SYMP 2-2 - Emerging novelty and historical references: Reinterpreting the dynamics of change in Canada’s Rocky Mountains

Monday, August 8, 2016: 2:00 PM
Grand Floridian Blrm C, Ft Lauderdale Convention Center
Andrew Trant, School of Environment, Resources and Sustainability, University of Waterloo, Waterloo, ON, Canada, Brian M Starzomksi, University of Victoria, Victoria, BC, Canada and Eric S. Higgs, School of Environmental Studies, University of Victoria, Victoria, BC, Canada
Background/Question/Methods

Mountain ecosystems serve as sentinels of change, and those in the Canadian Rocky mountains have undergone an exceptional shift over the past century. This change has been driven by management practices, disturbance regimes and anthropogenic climate change.

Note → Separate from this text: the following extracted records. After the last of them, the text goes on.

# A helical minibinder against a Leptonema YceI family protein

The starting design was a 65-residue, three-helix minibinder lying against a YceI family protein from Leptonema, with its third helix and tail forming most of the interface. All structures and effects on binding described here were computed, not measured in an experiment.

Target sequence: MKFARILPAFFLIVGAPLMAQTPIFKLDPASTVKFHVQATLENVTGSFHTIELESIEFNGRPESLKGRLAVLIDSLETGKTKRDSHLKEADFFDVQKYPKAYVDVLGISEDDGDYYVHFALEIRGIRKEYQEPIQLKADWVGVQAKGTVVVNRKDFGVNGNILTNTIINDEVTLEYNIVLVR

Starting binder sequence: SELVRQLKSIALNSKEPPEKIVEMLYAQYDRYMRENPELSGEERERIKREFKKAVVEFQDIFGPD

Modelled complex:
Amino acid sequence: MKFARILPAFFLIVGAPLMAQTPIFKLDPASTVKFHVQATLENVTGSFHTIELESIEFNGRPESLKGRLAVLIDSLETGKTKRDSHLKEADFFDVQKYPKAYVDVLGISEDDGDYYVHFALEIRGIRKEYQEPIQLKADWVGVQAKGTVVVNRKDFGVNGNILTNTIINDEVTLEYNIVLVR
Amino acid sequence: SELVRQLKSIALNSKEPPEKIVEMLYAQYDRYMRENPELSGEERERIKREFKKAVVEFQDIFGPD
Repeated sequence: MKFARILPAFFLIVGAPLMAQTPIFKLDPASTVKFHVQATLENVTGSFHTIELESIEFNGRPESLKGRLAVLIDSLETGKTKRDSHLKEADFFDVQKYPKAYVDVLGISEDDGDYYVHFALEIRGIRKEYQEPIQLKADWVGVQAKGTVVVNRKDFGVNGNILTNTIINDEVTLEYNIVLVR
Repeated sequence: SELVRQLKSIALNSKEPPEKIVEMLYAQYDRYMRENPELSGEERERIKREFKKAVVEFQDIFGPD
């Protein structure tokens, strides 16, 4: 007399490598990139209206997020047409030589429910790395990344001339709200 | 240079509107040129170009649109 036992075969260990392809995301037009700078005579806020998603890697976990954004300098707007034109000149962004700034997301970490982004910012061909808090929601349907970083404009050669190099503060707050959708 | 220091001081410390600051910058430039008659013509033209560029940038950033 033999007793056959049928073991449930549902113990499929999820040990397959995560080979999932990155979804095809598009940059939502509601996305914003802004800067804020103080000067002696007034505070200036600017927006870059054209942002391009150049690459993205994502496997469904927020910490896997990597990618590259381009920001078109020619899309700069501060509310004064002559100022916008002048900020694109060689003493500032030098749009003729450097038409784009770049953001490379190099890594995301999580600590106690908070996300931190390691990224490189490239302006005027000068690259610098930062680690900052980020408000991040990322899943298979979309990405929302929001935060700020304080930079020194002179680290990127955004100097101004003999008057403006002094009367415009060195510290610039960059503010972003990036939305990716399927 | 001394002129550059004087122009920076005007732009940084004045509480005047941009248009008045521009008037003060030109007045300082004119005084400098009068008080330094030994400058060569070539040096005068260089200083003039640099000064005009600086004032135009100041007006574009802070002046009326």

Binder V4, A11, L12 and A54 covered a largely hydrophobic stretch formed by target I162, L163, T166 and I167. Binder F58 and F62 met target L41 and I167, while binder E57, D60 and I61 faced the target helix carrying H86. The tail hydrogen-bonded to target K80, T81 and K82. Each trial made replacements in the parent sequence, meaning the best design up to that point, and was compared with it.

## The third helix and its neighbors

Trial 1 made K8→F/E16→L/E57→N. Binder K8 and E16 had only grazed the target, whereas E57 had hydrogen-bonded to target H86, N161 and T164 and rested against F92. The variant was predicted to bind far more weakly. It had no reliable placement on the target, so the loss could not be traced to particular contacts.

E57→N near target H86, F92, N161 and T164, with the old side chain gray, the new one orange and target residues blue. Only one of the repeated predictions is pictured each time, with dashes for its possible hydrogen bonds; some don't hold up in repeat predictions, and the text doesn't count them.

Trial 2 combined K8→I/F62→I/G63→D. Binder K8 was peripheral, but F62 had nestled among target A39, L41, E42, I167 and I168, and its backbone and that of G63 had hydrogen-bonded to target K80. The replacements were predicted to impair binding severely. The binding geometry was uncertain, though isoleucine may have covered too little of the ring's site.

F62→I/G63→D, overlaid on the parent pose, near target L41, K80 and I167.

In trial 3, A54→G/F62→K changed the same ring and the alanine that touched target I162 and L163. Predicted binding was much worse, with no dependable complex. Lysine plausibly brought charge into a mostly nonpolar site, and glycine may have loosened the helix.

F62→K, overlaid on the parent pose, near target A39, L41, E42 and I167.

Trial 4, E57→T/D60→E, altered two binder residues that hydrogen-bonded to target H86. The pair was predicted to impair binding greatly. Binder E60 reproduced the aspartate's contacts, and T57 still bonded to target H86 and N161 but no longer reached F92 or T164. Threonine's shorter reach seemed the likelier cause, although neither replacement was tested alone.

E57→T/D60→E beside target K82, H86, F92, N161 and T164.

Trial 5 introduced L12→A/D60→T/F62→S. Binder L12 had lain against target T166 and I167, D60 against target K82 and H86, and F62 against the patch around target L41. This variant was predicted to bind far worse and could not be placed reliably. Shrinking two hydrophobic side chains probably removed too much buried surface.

With more than a century of strong human influence, have we ensured that ecosystem novelty will prevail? Can historic references predating the 20thcentury, be used to identify boundaries and thresholds of change? We present quantitative analyses of 100 high-resolution image pairs of systematic historic survey and repeat photographs of mountain habitats acquired in the Canadian Rocky Mountains, measuring treeline advance, changes in forest cover, and extent of forest regeneration. With a time lapse of 70 to 100 years between image pairs, these photographs contain critical information about relatively long-term ecological change that cannot be found elsewhere. This data-rich and spatially extensive approach offers unique insight into these dynamic mountainous landscapes. We use these ecological data to inform our reinterpretation of novelty and historic references by identifying boundaries to recovery and restoration that have emerged from this century.

Results/Conclusions

In the 220 km of mountain habitat examined, we found high levels of variability in the ecosystem dynamics across the Canadian Rocky Mountains, although general patterns of increased coniferous cover and an altitudinal advance treeline were prominent. To explain the processes driving the observed patterns, we disentangle climate-driven ecosystem responses from changes in disturbance and land-use history. Just over half of the ecosystems captured by the images responded in the direction predicted (i.e., upward advance of the treeline ecotone and infilling of forest cover). Also, disturbance plays a surprisingly large role in both historic reference and contemporary images. These results are discussed from the perspective of emerging novelty in mountain ecosystems and the implications for conservation and restoration.